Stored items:
####################

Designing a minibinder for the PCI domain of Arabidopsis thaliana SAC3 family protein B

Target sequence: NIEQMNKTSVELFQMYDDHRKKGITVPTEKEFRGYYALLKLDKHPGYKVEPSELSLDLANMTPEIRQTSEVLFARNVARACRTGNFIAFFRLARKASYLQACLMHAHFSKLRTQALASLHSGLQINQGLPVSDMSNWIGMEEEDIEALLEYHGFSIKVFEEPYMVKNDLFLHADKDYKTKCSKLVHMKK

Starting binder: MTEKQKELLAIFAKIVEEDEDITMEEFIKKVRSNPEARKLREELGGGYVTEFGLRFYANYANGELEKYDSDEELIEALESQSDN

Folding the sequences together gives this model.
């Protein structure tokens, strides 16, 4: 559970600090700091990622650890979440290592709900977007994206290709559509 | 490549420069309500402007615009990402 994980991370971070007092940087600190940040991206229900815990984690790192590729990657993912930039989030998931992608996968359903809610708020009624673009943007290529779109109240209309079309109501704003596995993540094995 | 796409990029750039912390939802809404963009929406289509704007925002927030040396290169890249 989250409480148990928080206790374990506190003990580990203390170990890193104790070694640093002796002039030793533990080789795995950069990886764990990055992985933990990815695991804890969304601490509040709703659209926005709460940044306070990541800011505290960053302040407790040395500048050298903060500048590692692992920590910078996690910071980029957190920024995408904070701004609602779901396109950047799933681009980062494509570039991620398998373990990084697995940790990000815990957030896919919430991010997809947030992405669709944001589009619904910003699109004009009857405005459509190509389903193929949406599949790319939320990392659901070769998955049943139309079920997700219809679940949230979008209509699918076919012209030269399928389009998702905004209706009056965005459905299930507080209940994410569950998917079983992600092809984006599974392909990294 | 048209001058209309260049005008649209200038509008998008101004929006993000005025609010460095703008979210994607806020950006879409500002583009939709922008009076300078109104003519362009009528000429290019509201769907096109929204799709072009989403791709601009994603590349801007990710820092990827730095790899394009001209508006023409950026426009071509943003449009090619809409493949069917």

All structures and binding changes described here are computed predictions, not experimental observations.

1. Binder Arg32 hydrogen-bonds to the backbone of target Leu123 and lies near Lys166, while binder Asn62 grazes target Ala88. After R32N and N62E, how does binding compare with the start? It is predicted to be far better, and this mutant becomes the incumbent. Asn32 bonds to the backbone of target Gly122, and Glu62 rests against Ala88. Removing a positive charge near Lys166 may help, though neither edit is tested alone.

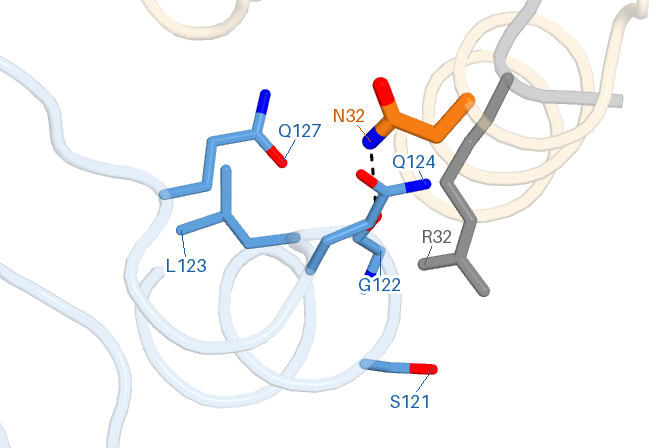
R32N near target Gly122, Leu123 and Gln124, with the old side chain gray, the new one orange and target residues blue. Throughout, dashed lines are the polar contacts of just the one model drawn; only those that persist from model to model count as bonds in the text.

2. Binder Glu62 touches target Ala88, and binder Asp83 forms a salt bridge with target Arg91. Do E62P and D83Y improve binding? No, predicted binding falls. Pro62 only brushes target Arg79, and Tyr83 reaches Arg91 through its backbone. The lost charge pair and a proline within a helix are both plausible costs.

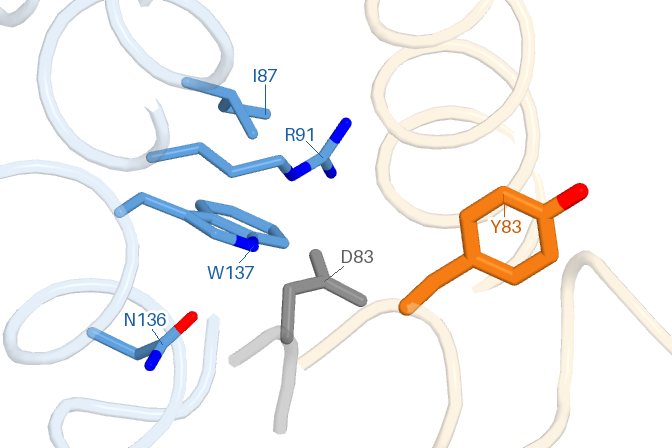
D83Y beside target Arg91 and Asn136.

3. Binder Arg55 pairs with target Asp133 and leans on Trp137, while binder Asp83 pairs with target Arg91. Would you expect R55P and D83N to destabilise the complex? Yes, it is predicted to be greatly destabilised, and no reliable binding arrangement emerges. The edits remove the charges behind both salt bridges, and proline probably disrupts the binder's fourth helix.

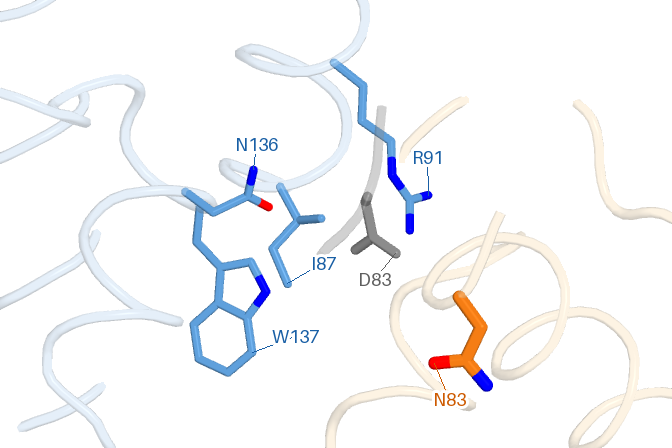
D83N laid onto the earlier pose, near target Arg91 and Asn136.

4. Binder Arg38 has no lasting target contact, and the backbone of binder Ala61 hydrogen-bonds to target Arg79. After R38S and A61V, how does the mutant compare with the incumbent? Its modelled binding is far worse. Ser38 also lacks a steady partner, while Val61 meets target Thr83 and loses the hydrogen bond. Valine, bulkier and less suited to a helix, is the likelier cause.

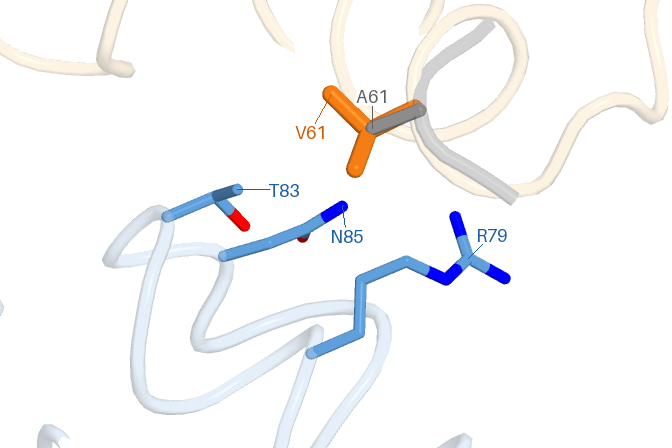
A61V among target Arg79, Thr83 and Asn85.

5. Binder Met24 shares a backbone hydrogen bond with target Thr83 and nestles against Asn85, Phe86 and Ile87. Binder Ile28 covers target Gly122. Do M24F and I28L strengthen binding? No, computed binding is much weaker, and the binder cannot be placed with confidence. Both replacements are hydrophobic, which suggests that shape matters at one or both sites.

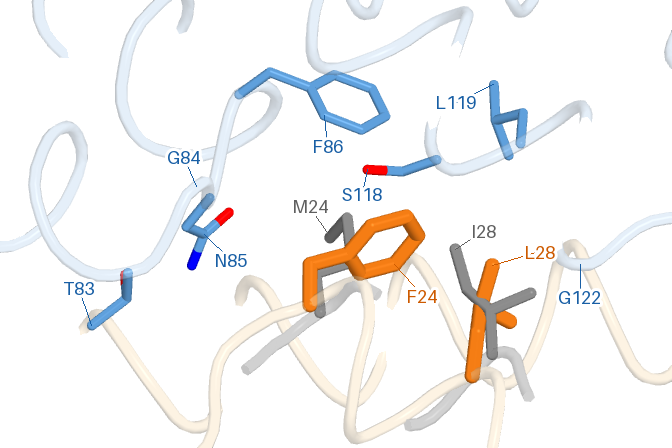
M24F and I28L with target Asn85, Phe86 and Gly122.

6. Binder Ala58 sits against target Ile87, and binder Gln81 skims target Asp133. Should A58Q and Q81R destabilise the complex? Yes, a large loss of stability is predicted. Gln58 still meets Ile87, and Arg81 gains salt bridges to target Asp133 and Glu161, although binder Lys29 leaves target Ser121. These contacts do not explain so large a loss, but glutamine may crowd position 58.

####################

DIRECTIONS | Go through the entries above and count the lines containing "this". Give the number only.

YOUR SOLUTION | 2